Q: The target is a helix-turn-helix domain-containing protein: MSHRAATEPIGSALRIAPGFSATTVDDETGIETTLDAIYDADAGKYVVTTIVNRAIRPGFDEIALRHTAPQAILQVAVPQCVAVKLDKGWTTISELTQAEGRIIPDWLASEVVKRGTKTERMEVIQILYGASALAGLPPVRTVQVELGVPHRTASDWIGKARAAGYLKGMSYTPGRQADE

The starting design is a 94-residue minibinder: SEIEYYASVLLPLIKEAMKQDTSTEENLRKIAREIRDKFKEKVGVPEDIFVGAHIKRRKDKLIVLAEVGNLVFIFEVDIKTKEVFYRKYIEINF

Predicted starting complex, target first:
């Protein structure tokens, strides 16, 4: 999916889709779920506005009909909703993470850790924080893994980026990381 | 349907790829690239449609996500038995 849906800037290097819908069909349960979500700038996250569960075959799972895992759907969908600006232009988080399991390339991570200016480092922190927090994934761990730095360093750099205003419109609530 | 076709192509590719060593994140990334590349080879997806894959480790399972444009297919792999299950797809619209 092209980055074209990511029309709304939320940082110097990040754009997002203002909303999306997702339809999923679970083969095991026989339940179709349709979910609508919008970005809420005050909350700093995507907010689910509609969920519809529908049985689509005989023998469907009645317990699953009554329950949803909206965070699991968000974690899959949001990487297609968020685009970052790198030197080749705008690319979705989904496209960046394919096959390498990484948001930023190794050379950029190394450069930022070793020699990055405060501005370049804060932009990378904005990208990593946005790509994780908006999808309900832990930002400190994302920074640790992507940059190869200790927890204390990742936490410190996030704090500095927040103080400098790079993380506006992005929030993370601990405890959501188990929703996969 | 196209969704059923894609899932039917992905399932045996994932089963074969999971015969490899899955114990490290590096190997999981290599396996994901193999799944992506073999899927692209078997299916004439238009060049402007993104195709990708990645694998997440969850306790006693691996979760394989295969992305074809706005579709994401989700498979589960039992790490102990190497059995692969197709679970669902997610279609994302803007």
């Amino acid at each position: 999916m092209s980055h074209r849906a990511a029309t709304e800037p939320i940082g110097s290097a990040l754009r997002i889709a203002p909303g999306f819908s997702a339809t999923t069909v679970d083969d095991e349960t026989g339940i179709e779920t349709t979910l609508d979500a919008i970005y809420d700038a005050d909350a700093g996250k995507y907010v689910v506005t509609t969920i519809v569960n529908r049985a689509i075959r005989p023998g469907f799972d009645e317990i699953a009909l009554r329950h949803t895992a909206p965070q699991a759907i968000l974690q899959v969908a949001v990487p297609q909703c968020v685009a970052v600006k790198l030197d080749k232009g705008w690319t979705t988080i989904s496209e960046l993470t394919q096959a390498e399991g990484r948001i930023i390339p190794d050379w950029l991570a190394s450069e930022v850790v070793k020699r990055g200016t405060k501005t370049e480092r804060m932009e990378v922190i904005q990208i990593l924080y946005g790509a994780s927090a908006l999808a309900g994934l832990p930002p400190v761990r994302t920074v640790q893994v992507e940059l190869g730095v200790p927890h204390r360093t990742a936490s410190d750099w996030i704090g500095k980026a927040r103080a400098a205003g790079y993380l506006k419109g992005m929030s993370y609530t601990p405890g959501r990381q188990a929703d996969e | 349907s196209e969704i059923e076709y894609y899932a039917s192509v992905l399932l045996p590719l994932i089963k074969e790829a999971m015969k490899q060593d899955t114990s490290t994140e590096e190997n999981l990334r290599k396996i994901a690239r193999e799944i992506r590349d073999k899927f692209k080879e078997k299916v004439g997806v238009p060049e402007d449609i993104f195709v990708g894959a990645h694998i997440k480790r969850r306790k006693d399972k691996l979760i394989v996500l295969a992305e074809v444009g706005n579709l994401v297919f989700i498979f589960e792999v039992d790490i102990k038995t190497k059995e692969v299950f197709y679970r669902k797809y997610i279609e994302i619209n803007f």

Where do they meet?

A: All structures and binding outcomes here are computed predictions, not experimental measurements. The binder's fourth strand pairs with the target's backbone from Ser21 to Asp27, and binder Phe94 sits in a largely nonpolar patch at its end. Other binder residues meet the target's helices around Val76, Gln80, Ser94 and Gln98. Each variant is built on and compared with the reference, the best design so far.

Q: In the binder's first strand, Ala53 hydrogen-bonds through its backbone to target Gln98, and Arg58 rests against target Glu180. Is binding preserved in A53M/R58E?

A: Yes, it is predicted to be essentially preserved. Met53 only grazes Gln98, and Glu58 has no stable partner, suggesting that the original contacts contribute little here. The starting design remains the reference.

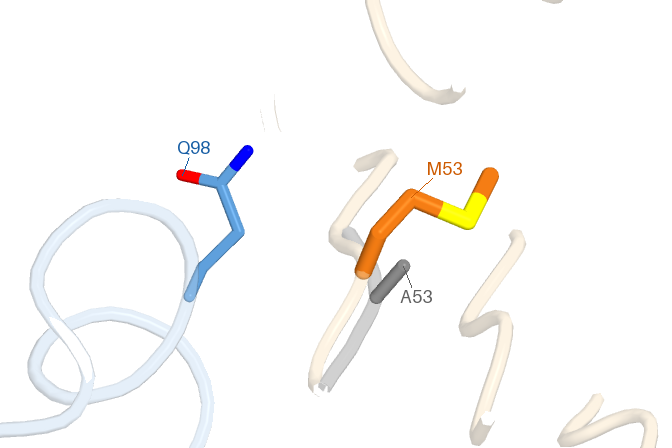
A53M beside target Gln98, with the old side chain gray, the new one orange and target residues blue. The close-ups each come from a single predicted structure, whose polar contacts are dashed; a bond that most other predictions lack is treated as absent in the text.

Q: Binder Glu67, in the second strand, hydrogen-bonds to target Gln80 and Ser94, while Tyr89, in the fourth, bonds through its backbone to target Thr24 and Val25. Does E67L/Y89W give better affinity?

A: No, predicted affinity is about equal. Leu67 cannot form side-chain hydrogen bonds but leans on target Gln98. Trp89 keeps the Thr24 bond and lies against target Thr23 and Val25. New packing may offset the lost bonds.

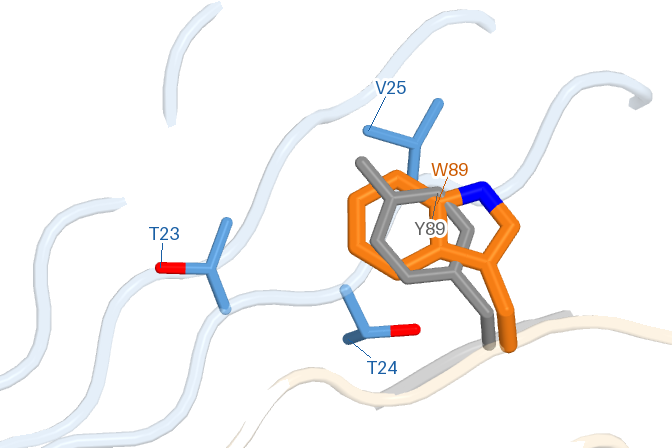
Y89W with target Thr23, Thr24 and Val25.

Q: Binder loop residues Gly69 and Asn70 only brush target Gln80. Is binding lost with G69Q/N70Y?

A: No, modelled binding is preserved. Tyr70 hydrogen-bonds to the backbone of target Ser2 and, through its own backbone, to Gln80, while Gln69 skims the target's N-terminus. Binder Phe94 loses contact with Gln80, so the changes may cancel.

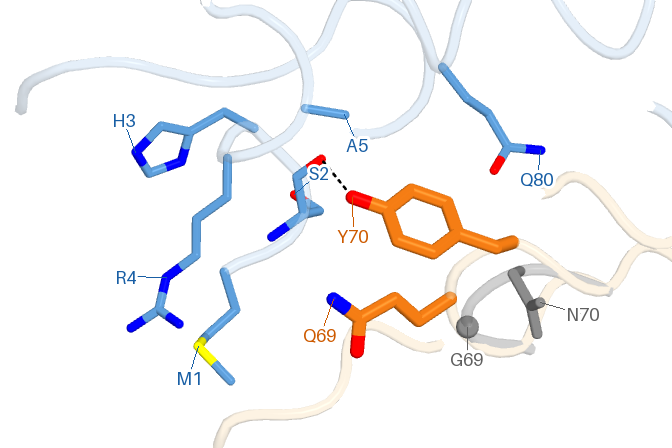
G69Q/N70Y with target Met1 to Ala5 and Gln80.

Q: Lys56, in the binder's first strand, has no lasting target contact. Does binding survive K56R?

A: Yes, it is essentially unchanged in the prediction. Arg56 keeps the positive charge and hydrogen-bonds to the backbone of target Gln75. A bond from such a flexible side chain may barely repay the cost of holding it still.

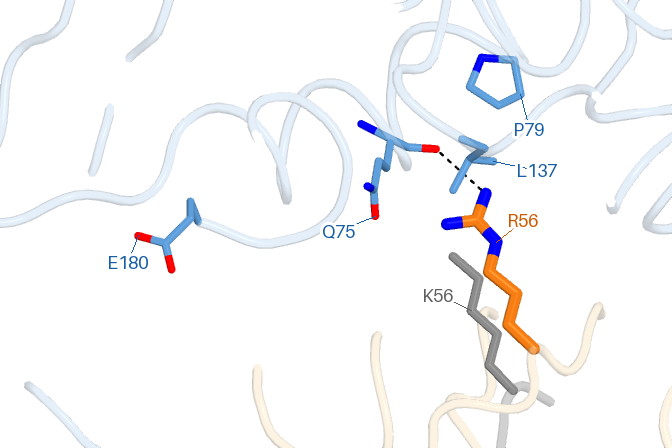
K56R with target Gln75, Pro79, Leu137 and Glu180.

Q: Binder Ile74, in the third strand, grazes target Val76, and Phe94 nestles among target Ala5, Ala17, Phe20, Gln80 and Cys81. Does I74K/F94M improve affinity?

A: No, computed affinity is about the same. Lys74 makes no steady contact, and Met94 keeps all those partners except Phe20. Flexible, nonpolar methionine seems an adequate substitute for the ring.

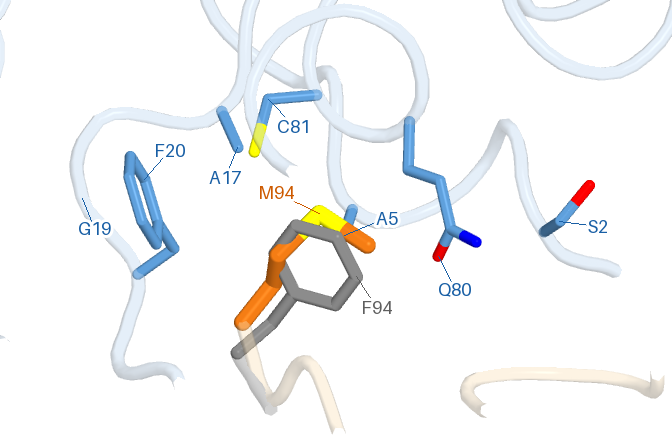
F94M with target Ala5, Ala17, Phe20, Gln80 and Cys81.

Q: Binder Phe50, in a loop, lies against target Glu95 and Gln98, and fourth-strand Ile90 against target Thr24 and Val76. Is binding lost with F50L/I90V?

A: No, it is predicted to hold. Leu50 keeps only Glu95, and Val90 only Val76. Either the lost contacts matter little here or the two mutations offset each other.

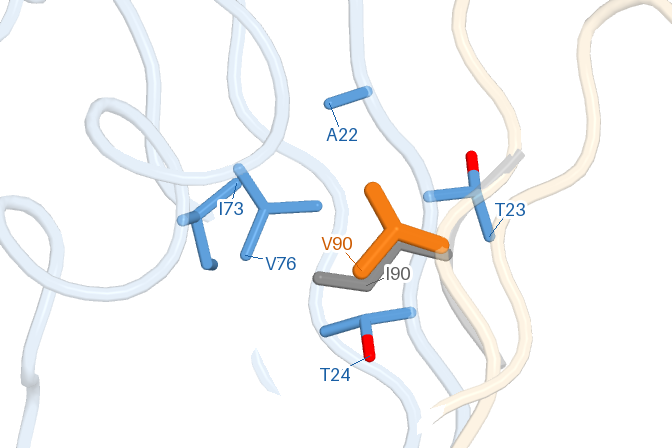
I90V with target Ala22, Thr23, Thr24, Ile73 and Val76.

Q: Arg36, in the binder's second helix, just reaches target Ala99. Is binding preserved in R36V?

#####

◆ **Work item**
In the copy, no picture may appear; the records themselves must be output exactly.

◆ **Solved exercise**
Q: The target is a helix-turn-helix domain-containing protein: MSHRAATEPIGSALRIAPGFSATTVDDETGIETTLDAIYDADAGKYVVTTIVNRAIRPGFDEIALRHTAPQAILQVAVPQCVAVKLDKGWTTISELTQAEGRIIPDWLASEVVKRGTKTERMEVIQILYGASALAGLPPVRTVQVELGVPHRTASDWIGKARAAGYLKGMSYTPGRQADE

The starting design is a 94-residue minibinder: SEIEYYASVLLPLIKEAMKQDTSTEENLRKIAREIRDKFKEKVGVPEDIFVGAHIKRRKDKLIVLAEVGNLVFIFEVDIKTKEVFYRKYIEINF

Predicted starting complex, target first:
């Protein structure tokens, strides 16, 4: 999916889709779920506005009909909703993470850790924080893994980026990381 | 349907790829690239449609996500038995 849906800037290097819908069909349960979500700038996250569960075959799972895992759907969908600006232009988080399991390339991570200016480092922190927090994934761990730095360093750099205003419109609530 | 076709192509590719060593994140990334590349080879997806894959480790399972444009297919792999299950797809619209 092209980055074209990511029309709304939320940082110097990040754009997002203002909303999306997702339809999923679970083969095991026989339940179709349709979910609508919008970005809420005050909350700093995507907010689910509609969920519809529908049985689509005989023998469907009645317990699953009554329950949803909206965070699991968000974690899959949001990487297609968020685009970052790198030197080749705008690319979705989904496209960046394919096959390498990484948001930023190794050379950029190394450069930022070793020699990055405060501005370049804060932009990378904005990208990593946005790509994780908006999808309900832990930002400190994302920074640790992507940059190869200790927890204390990742936490410190996030704090500095927040103080400098790079993380506006992005929030993370601990405890959501188990929703996969 | 196209969704059923894609899932039917992905399932045996994932089963074969999971015969490899899955114990490290590096190997999981290599396996994901193999799944992506073999899927692209078997299916004439238009060049402007993104195709990708990645694998997440969850306790006693691996979760394989295969992305074809706005579709994401989700498979589960039992790490102990190497059995692969197709679970669902997610279609994302803007």
């Amino acid at each position: 999916m092209s980055h074209r849906a990511a029309t709304e800037p939320i940082g110097s290097a990040l754009r997002i889709a203002p909303g999306f819908s997702a339809t999923t069909v679970d083969d095991e349960t026989g339940i179709e779920t349709t979910l609508d979500a919008i970005y809420d700038a005050d909350a700093g996250k995507y907010v689910v506005t509609t969920i519809v569960n529908r049985a689509i075959r005989p023998g469907f799972d009645e317990i699953a009909l009554r329950h949803t895992a909206p965070q699991a759907i968000l974690q899959v969908a949001v990487p297609q909703c968020v685009a970052v600006k790198l030197d080749k232009g705008w690319t979705t988080i989904s496209e960046l993470t394919q096959a390498e399991g990484r948001i930023i390339p190794d050379w950029l991570a190394s450069e930022v850790v070793k020699r990055g200016t405060k501005t370049e480092r804060m932009e990378v922190i904005q990208i990593l924080y946005g790509a994780s927090a908006l999808a309900g994934l832990p930002p400190v761990r994302t920074v640790q893994v992507e940059l190869g730095v200790p927890h204390r360093t990742a936490s410190d750099w996030i704090g500095k980026a927040r103080a400098a205003g790079y993380l506006k419109g992005m929030s993370y609530t601990p405890g959501r990381q188990a929703d996969e | 349907s196209e969704i059923e076709y894609y899932a039917s192509v992905l399932l045996p590719l994932i089963k074969e790829a999971m015969k490899q060593d899955t114990s490290t994140e590096e190997n999981l990334r290599k396996i994901a690239r193999e799944i992506r590349d073999k899927f692209k080879e078997k299916v004439g997806v238009p060049e402007d449609i993104f195709v990708g894959a990645h694998i997440k480790r969850r306790k006693d399972k691996l979760i394989v996500l295969a992305e074809v444009g706005n579709l994401v297919f989700i498979f589960e792999v039992d790490i102990k038995t190497k059995e692969v299950f197709y679970r669902k797809y997610i279609e994302i619209n803007f």

Where do they meet?

A: All structures and binding outcomes here are computed predictions, not experimental measurements. The binder's fourth strand pairs with the target's backbone from Ser21 to Asp27, and binder Phe94 sits in a largely nonpolar patch at its end. Other binder residues meet the target's helices around Val76, Gln80, Ser94 and Gln98. Each variant is built on and compared with the reference, the best design so far.

Q: In the binder's first strand, Ala53 hydrogen-bonds through its backbone to target Gln98, and Arg58 rests against target Glu180. Is binding preserved in A53M/R58E?

A: Yes, it is predicted to be essentially preserved. Met53 only grazes Gln98, and Glu58 has no stable partner, suggesting that the original contacts contribute little here. The starting design remains the reference.

A53M beside target Gln98, with the old side chain gray, the new one orange and target residues blue. The close-ups each come from a single predicted structure, whose polar contacts are dashed; a bond that most other predictions lack is treated as absent in the text.

Q: Binder Glu67, in the second strand, hydrogen-bonds to target Gln80 and Ser94, while Tyr89, in the fourth, bonds through its backbone to target Thr24 and Val25. Does E67L/Y89W give better affinity?

A: No, predicted affinity is about equal. Leu67 cannot form side-chain hydrogen bonds but leans on target Gln98. Trp89 keeps the Thr24 bond and lies against target Thr23 and Val25. New packing may offset the lost bonds.

Y89W with target Thr23, Thr24 and Val25.

Q: Binder loop residues Gly69 and Asn70 only brush target Gln80. Is binding lost with G69Q/N70Y?

A: No, modelled binding is preserved. Tyr70 hydrogen-bonds to the backbone of target Ser2 and, through its own backbone, to Gln80, while Gln69 skims the target's N-terminus. Binder Phe94 loses contact with Gln80, so the changes may cancel.

G69Q/N70Y with target Met1 to Ala5 and Gln80.

Q: Lys56, in the binder's first strand, has no lasting target contact. Does binding survive K56R?

A: Yes, it is essentially unchanged in the prediction. Arg56 keeps the positive charge and hydrogen-bonds to the backbone of target Gln75. A bond from such a flexible side chain may barely repay the cost of holding it still.

K56R with target Gln75, Pro79, Leu137 and Glu180.

Q: Binder Ile74, in the third strand, grazes target Val76, and Phe94 nestles among target Ala5, Ala17, Phe20, Gln80 and Cys81. Does I74K/F94M improve affinity?

A: No, computed affinity is about the same. Lys74 makes no steady contact, and Met94 keeps all those partners except Phe20. Flexible, nonpolar methionine seems an adequate substitute for the ring.

F94M with target Ala5, Ala17, Phe20, Gln80 and Cys81.

Q: Binder Phe50, in a loop, lies against target Glu95 and Gln98, and fourth-strand Ile90 against target Thr24 and Val76. Is binding lost with F50L/I90V?

A: No, it is predicted to hold. Leu50 keeps only Glu95, and Val90 only Val76. Either the lost contacts matter little here or the two mutations offset each other.

I90V with target Ala22, Thr23, Thr24, Ile73 and Val76.

Q: Arg36, in the binder's second helix, just reaches target Ala99. Is binding preserved in R36V?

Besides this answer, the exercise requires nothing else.